WORK TO BE COMPLETED: Begin at the line containing "Heavy Pro103Gly, laid" in the records below, end at the line containing "Light Tyr53Leu near", and retype each line in that span exactly. No other line and no image should appear.
(INPUT DATA Opens)
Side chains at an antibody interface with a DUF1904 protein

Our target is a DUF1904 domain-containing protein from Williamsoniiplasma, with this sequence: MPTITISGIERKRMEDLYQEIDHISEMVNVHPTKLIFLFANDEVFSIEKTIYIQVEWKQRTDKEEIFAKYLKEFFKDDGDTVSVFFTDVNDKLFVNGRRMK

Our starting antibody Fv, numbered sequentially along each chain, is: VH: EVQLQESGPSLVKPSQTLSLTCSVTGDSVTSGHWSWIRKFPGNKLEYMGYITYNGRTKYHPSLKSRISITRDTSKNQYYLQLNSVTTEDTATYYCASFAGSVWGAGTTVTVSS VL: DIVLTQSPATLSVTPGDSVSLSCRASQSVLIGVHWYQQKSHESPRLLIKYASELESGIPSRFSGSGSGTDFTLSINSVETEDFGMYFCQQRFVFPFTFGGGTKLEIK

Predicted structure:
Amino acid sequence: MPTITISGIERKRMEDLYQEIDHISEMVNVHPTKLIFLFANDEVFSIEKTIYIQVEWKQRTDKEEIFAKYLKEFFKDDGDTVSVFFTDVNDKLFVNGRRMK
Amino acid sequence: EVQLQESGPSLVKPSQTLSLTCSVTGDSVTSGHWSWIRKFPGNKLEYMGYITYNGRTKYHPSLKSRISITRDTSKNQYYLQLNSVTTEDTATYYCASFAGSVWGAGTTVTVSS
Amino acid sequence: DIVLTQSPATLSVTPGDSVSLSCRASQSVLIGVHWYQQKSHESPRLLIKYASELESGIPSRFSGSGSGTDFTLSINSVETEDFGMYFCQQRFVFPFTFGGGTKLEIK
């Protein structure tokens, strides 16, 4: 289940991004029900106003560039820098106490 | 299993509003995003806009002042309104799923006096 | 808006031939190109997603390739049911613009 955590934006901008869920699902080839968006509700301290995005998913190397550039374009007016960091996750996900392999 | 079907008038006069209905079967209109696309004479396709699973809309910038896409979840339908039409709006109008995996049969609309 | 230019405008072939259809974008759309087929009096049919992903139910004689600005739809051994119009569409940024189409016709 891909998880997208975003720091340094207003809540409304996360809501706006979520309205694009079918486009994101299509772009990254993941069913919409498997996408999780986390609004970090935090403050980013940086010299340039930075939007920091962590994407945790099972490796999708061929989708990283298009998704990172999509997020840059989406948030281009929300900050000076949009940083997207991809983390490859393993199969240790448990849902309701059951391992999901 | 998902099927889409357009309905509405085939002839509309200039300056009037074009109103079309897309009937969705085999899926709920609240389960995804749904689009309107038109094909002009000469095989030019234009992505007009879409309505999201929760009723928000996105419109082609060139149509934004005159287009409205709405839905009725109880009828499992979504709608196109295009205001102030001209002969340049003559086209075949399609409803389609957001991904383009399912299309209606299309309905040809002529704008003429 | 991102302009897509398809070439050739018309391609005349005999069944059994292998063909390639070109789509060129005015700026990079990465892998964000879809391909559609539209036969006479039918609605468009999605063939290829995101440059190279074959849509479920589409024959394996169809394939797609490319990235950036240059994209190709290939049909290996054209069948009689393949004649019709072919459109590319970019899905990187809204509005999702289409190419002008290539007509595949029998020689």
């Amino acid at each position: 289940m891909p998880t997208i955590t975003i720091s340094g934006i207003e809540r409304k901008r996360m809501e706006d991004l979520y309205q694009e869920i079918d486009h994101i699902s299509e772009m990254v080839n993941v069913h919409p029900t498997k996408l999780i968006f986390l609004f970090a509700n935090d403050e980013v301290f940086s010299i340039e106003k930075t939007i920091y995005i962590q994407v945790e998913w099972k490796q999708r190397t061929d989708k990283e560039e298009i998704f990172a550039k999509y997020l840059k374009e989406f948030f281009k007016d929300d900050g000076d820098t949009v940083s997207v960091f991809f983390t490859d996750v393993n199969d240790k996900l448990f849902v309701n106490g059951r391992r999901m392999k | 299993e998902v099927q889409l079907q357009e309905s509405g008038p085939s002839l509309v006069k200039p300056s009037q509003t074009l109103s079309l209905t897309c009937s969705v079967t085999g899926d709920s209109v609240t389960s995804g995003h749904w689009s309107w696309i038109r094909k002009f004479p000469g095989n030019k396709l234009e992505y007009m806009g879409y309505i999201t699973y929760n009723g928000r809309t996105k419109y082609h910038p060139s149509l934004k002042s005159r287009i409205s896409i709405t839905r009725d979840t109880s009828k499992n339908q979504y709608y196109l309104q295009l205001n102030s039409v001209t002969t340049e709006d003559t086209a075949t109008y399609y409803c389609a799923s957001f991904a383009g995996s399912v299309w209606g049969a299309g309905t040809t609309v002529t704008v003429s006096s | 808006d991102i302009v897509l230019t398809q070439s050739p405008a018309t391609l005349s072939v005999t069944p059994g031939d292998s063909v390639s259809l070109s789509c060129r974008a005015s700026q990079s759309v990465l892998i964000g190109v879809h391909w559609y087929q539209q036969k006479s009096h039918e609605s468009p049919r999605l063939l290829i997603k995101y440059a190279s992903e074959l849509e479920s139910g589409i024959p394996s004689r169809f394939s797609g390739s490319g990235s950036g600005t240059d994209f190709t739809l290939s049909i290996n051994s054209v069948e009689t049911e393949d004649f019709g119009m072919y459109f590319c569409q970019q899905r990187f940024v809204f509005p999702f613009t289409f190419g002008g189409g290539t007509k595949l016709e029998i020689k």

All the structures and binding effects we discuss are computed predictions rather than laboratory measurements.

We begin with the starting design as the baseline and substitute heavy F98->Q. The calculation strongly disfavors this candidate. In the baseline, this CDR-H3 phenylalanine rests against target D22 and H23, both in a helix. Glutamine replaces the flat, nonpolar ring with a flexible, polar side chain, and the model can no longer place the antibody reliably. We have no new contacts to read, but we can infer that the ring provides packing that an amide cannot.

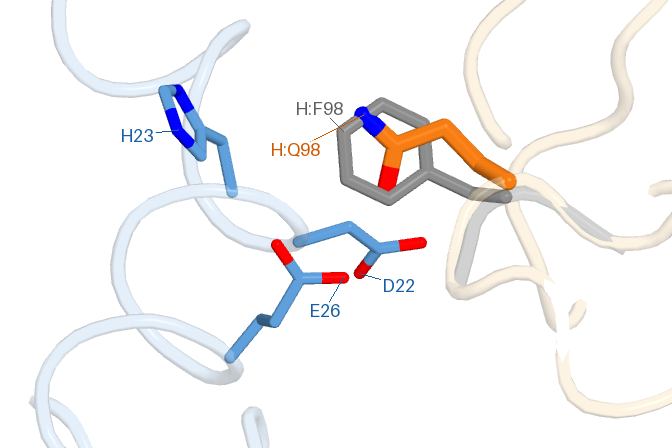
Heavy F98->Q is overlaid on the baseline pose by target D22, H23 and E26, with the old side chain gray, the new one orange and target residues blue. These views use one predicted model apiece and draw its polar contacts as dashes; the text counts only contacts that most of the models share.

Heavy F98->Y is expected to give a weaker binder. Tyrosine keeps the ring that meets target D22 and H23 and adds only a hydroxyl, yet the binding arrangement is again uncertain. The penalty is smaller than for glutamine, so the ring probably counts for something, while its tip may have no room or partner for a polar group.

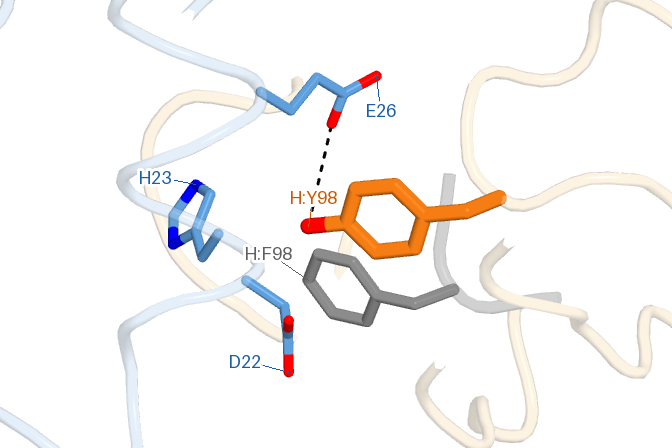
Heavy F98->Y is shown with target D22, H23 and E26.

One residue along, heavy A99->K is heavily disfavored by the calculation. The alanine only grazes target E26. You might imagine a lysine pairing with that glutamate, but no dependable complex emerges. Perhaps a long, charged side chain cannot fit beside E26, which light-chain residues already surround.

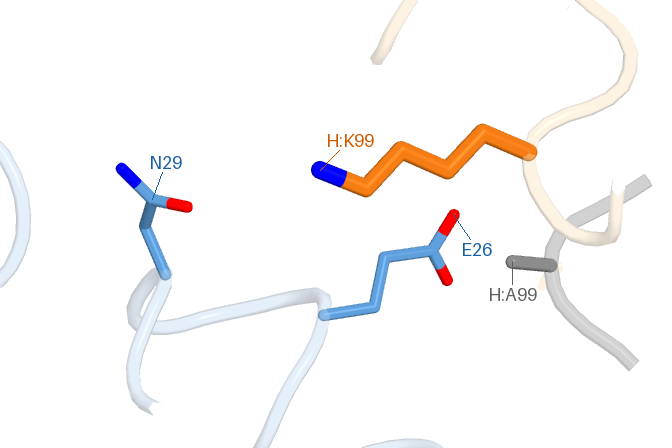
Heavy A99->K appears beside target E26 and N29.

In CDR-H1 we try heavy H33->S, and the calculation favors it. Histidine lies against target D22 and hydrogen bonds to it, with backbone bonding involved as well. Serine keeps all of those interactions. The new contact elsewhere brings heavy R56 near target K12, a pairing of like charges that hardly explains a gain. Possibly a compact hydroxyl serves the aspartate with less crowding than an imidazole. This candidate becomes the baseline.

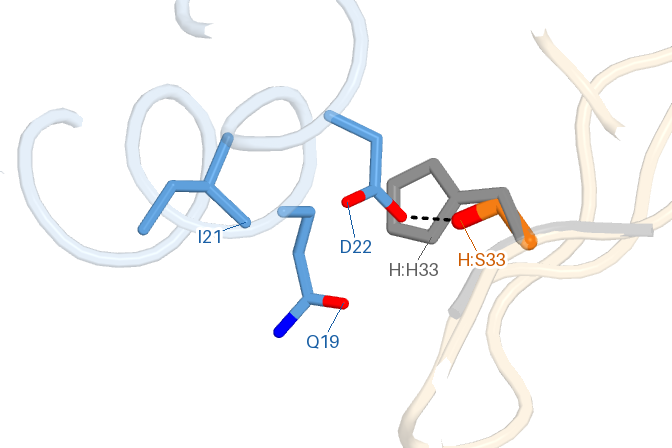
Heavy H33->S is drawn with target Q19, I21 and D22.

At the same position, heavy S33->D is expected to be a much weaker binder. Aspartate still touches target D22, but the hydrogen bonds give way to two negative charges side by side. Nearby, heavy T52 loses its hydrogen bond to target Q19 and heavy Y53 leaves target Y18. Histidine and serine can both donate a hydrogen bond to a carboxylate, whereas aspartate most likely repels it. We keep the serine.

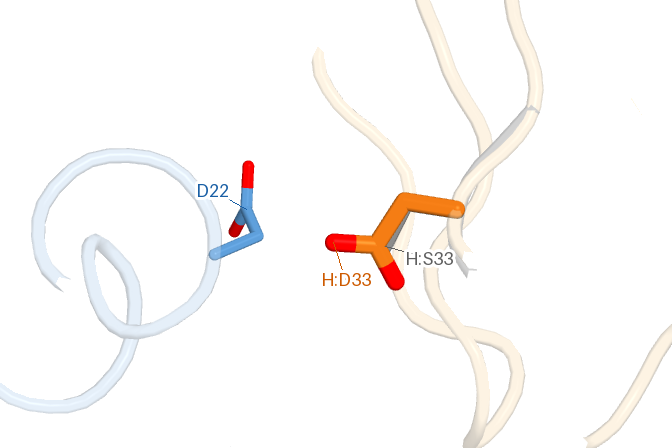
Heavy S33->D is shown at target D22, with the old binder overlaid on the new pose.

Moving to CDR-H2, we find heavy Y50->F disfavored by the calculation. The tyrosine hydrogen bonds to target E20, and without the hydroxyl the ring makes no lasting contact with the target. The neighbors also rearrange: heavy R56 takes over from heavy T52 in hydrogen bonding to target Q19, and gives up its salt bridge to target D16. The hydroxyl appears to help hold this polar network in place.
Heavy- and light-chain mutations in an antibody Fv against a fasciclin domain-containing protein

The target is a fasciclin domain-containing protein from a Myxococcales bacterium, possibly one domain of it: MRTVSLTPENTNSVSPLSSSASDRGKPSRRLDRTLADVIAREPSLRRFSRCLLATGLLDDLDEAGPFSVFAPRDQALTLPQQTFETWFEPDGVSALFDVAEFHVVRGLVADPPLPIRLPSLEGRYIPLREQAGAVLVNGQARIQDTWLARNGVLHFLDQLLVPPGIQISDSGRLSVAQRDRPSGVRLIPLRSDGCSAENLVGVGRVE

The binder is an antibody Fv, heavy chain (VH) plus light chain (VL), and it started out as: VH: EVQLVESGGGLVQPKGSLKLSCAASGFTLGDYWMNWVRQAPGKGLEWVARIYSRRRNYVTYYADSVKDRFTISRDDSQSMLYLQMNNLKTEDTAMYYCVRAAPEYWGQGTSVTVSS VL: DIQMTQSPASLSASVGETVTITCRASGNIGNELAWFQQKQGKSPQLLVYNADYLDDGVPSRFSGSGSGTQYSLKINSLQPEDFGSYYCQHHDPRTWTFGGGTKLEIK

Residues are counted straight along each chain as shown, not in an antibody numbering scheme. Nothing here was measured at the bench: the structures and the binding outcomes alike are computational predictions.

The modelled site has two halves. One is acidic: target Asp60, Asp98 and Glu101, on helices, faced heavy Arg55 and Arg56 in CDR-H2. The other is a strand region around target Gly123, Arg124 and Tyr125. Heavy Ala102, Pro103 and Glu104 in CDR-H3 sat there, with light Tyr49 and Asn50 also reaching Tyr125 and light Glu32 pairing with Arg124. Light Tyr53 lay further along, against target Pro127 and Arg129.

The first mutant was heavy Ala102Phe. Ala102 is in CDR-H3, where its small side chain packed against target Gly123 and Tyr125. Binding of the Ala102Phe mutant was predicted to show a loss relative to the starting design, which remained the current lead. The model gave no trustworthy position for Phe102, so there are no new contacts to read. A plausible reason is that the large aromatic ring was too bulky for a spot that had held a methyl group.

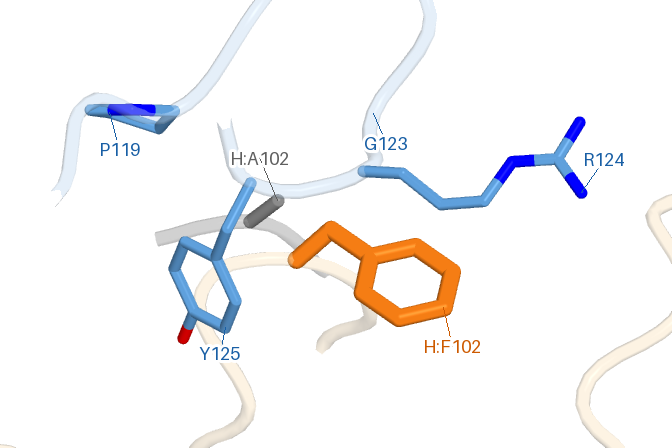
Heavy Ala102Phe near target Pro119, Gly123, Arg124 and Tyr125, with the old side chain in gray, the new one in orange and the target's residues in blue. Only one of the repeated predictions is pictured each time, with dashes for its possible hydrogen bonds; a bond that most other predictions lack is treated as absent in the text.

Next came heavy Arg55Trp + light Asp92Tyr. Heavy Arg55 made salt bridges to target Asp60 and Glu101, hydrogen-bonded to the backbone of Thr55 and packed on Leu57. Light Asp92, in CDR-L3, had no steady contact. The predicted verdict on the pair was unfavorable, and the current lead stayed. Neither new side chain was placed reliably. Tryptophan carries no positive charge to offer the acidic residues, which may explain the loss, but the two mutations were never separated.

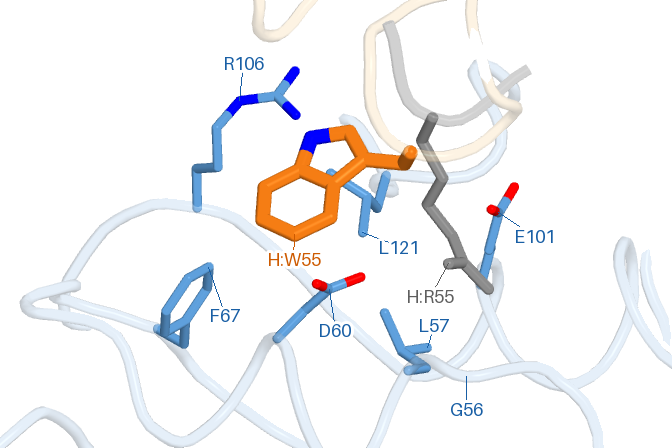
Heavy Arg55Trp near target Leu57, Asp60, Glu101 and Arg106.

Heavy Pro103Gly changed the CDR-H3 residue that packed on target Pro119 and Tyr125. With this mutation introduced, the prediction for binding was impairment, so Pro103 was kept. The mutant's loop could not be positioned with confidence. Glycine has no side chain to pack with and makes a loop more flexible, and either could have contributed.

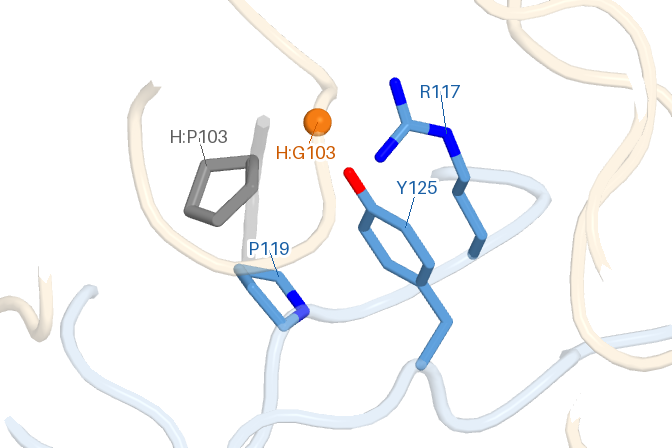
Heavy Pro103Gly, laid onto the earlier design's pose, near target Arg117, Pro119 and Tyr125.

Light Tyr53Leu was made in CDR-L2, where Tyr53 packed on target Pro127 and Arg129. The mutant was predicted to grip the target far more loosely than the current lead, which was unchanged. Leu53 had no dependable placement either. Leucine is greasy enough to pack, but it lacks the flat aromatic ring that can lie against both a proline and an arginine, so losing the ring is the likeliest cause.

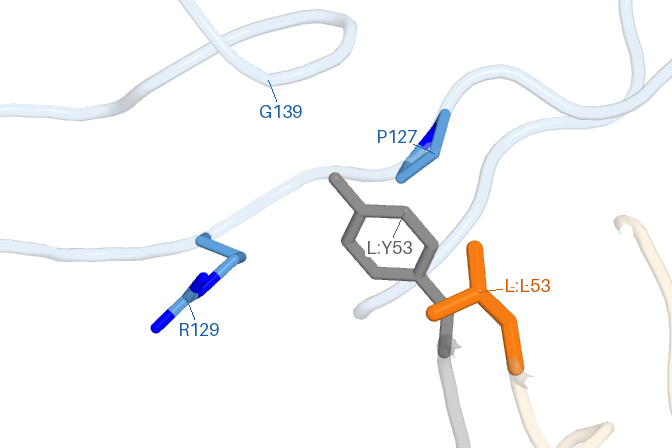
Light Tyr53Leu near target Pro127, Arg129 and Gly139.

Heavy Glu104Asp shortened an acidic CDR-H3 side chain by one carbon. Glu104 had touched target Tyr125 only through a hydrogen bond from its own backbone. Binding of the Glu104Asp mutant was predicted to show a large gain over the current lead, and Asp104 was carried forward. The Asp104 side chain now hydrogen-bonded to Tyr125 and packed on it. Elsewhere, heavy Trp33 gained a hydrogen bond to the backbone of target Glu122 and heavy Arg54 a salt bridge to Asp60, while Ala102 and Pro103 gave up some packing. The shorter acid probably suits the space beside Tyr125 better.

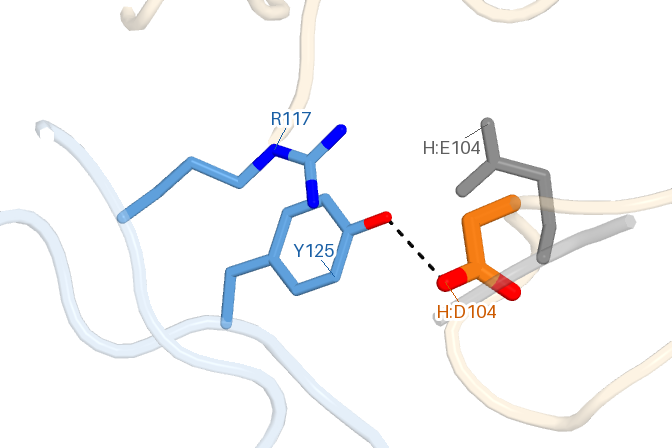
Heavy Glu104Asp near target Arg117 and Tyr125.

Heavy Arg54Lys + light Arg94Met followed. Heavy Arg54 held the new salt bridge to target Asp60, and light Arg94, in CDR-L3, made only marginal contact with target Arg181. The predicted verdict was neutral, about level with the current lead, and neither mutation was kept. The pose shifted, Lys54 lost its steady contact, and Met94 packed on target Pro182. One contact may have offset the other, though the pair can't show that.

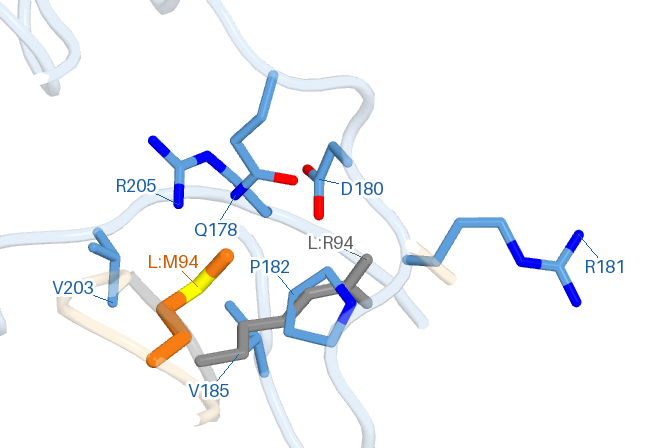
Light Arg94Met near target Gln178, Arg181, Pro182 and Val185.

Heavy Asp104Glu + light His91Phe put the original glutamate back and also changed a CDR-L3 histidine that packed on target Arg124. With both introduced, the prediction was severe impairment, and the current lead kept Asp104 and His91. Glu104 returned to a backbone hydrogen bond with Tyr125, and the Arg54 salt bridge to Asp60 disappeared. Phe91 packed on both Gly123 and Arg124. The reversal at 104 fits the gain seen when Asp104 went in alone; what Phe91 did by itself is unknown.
(INPUT DATA Closes)
EXERCISE RESULT:
Heavy Pro103Gly, laid onto the earlier design's pose, near target Arg117, Pro119 and Tyr125.

Light Tyr53Leu was made in CDR-L2, where Tyr53 packed on target Pro127 and Arg129. The mutant was predicted to grip the target far more loosely than the current lead, which was unchanged. Leu53 had no dependable placement either. Leucine is greasy enough to pack, but it lacks the flat aromatic ring that can lie against both a proline and an arginine, so losing the ring is the likeliest cause.

Light Tyr53Leu near target Pro127, Arg129 and Gly139.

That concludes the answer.